The National Social Security Fund (NSSF) has today (Nov. 13) unveiled a master plan for the construction of 2, 741 housing units in Lubowa estate, which it acquired 10 years ago.

When development starts, later in 2014, it will be the first investment on the estate that was bought in 2003.

“We have gained because the land has appreciated in terms of value but we have also lost some opportunities because we did not invest early,” Richard Byarugaba, the Fund’s managing director told a press conference at the estate on Nov. 13, adding the officials then acquired each plot (100ft by 100ft) at Shs 50 million each, but the value of the same has now jumped to over Shs 400 million.

He said the development of the estate is in line with the Fund’s continued efforts to give its members a competitive return on their savings.

The real estate project, which will take 10 years, will be developed on the Fund’s 565 acres of land along Entebbe and will be one of the most upmarket housing estates in Uganda.

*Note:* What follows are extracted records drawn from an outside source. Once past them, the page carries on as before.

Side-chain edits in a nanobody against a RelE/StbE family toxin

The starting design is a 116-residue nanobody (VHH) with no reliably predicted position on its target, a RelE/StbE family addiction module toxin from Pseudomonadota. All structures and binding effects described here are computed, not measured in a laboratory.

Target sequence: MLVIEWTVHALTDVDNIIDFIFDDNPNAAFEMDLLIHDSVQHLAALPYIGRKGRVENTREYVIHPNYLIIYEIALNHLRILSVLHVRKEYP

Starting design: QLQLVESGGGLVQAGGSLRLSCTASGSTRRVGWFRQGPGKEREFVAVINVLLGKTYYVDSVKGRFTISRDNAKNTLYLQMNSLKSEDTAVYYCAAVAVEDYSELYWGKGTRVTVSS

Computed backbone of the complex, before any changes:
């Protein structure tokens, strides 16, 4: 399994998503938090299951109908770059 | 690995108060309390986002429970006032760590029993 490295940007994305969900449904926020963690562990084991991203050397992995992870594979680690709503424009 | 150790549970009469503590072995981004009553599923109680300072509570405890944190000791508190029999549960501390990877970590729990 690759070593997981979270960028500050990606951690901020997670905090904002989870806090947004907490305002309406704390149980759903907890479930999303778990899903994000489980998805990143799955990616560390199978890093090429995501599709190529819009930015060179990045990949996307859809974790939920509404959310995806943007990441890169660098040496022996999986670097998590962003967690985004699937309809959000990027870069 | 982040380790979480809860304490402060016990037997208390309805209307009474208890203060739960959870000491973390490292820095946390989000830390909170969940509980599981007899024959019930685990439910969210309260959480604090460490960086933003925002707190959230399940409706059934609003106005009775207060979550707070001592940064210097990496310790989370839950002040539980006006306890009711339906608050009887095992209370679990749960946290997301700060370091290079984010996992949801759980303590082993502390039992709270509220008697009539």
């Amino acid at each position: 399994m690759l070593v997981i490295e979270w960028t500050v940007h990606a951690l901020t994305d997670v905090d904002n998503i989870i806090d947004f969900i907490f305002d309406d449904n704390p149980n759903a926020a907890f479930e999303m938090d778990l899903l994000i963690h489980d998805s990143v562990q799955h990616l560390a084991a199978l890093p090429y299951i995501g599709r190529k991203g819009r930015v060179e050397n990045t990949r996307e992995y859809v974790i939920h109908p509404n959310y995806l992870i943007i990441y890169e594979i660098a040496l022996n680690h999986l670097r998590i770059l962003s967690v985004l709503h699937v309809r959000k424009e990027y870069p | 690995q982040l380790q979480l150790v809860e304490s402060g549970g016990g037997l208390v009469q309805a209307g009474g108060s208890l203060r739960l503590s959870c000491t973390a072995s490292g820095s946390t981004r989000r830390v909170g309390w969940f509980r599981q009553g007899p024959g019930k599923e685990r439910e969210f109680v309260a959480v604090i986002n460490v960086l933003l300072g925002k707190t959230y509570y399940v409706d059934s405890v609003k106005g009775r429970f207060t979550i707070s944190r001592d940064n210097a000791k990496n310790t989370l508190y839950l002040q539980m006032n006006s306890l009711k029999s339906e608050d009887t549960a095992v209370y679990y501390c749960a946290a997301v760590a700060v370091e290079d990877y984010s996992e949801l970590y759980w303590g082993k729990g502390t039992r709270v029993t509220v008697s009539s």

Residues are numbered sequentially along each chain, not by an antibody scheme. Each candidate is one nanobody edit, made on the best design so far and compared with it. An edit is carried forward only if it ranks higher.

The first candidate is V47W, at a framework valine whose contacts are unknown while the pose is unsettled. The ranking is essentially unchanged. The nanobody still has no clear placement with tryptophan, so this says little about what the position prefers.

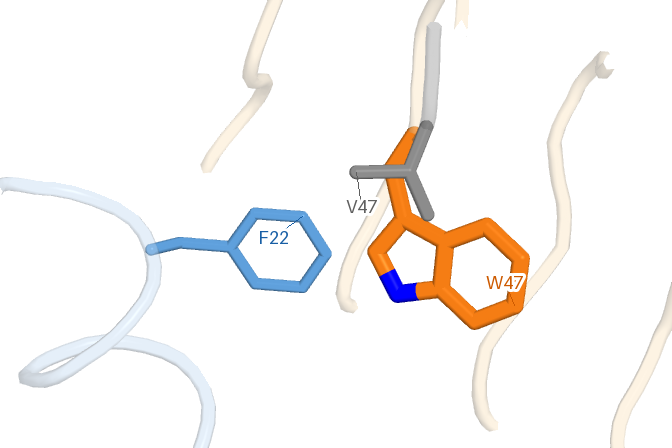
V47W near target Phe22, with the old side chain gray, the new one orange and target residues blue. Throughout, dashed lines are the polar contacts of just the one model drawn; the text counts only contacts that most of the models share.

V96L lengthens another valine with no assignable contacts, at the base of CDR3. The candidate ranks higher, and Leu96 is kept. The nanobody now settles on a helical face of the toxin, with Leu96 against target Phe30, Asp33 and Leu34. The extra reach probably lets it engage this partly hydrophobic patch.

The project is planned as a mixed use development with residential housing, commercial facilities inclusive of office parks, retail, school, hospital among other developments. The housing units that will be constructed are apartments, town houses, Bungalows and Villas, which are suitable for middle to high income earners.

Byarugaba said the houses will be sold on the open market to both the Fund members and the general public.

The project will be implemented in 10 phases and has received approval from all the authorities concerned.

The real estate portfolio holds the least of the Fund’s investment, but Byarugaba is optimistic that the increasing number of foreign investors jetting in the country and the developments happening in the oil sector among other factors will boost the sector going forward.

In the past three years, the Fund has doubled its assets from Shs 1.7 trillion in 2010/11 to Shs 3.4 trillion in 2012/13. Up to 81% (Shs 2.8 trillion) of the Fund is currently held in fixed income securities, while the real estate investments account for only 12% (Shs 405 billion) and Shs 259 billion is held in equities.

Last month, the Fund increased interest rate payable to members to 11.23% from 10% the previous financial year as a result of improved performance, according to Byarugaba.